While the Pelosi-Obama-Reid budget would hike federal spending to unsustainable levels hitting nearly 25 percent of GDP – well above the 40-year average of 20.7 percent – the RSC proposal would bring spending as a percentage of GDP down to 17.9 percent in the last budget window through a series of meaningful reforms, including, among other things:
  • requiring each committee to identify savings equal to one percent of total mandatory spending under its jurisdiction that are determined to be wasteful, unnecessary or lower priority;

  • assuming reductions in or the elimination of several programs that are considered lower-priority such as Amtrak, AmeriCorps, the Presidential Election Campaign Fund or the NEA; and

  • assuming a moratorium on earmarks.

On the tax side, too, the Republican Study Committee alternative proves to be far superior to the Pelosi-Obama-Reid budget and would keep taxes below their modern historical levels as a percentage of the economy.
An area of concern in the alternative budget is the following: Title IV would establish a select committee on earmark reform, and while we support this concept in general, the definition of earmarks used in the text also extends to "tax earmars", which is why we clarified in our alert:
Earmarks are spending.

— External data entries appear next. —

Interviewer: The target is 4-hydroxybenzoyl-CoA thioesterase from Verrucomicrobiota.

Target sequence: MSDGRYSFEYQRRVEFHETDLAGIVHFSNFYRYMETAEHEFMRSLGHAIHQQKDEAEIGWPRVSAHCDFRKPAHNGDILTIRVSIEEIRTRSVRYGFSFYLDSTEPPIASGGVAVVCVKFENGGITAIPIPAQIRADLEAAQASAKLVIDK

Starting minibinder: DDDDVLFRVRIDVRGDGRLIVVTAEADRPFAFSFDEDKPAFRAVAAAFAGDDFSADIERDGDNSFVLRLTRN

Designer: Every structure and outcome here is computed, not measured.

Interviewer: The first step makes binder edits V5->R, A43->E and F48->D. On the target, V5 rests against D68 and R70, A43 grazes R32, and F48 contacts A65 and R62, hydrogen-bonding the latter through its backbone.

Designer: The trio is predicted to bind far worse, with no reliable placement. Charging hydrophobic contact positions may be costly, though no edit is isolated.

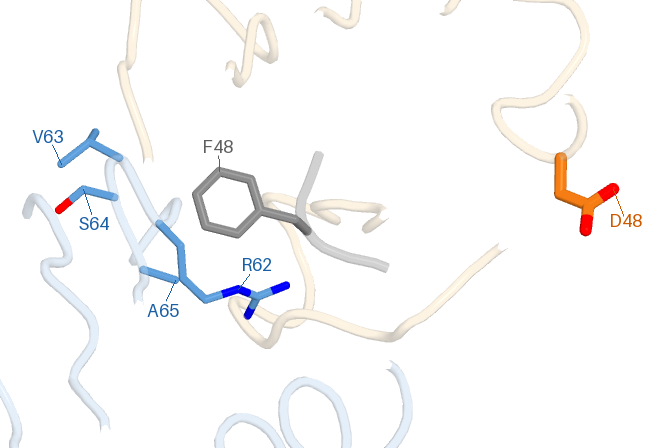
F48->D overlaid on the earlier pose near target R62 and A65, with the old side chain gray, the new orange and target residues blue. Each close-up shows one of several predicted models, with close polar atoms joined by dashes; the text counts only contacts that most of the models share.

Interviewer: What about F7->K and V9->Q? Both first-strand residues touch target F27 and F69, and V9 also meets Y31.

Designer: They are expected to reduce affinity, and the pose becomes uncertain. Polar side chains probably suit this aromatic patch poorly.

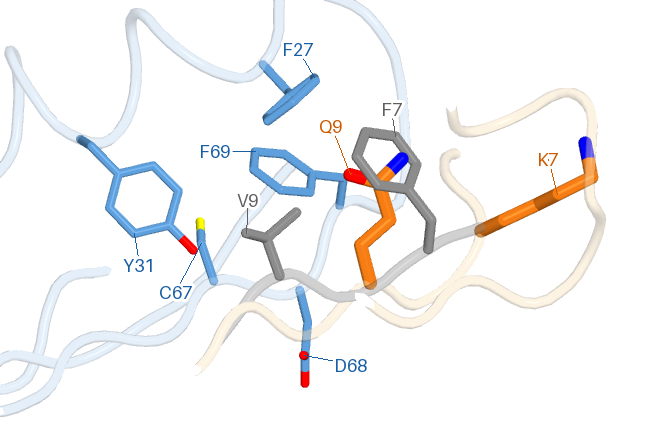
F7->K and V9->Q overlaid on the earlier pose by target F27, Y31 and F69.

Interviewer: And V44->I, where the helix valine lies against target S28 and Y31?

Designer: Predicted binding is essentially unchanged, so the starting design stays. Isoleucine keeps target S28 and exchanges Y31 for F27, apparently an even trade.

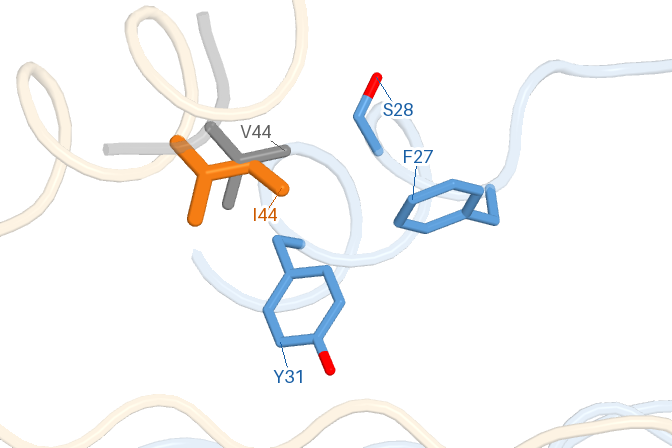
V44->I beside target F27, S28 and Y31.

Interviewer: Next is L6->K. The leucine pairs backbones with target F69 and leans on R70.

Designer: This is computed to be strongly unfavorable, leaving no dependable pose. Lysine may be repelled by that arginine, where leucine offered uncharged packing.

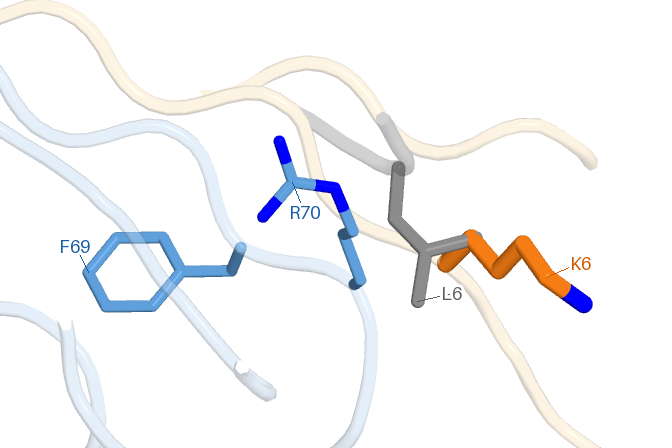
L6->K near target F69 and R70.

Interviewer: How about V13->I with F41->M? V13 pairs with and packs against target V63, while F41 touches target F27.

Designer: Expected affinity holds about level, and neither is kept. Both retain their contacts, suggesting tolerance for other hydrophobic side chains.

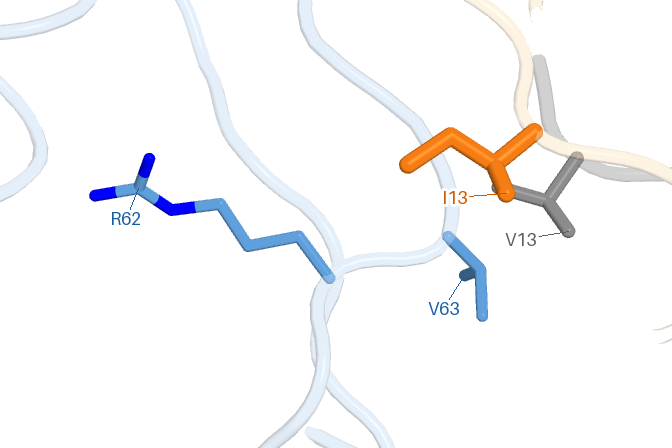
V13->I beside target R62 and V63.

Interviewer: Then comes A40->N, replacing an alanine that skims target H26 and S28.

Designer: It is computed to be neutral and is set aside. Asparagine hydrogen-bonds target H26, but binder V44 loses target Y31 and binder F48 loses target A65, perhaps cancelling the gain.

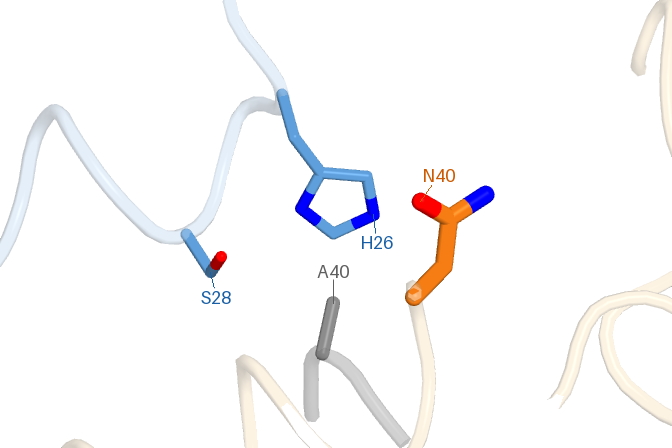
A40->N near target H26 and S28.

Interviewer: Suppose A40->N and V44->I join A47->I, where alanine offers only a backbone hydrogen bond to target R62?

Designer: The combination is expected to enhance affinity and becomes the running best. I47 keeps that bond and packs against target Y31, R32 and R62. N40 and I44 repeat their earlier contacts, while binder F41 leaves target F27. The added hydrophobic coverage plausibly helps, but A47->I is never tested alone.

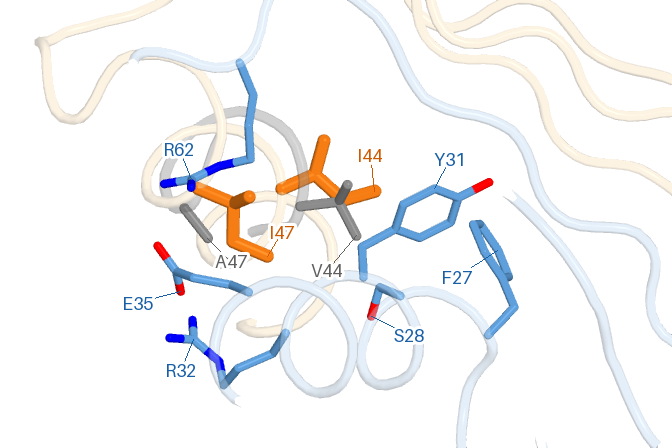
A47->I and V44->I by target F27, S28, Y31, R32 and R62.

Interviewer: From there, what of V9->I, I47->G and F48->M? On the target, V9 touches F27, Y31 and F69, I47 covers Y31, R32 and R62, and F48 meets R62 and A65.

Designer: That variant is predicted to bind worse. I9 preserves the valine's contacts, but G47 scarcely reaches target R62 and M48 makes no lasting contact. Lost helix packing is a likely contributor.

To claim that there is such a thing as “tax earmarks” puts tax deductions and credits on par with bridges to nowhere. That is not to say that from a policy perspective, certain tax deductions and credits may be disputable. However, once the distinction between spending programs and tax cuts is confused, people may be led to believe think it is all the same, and there is a strong danger that you may end up with a net tax increase.  Consequently, we would hope that the “joint select committee on earmark reform” would only focus on authorization and appropriation earmarks. More transparency for tax credits may be welcome, however they should not be lumped in with spending provisions.
This objection notwithstanding, the RSC budget remains a superior alternative to the Pelosi-Obama-Reid-Budget, and a vote for the House Conservative Budget Alternative will be positively reflected in CFA’s annual Congressional Ratings.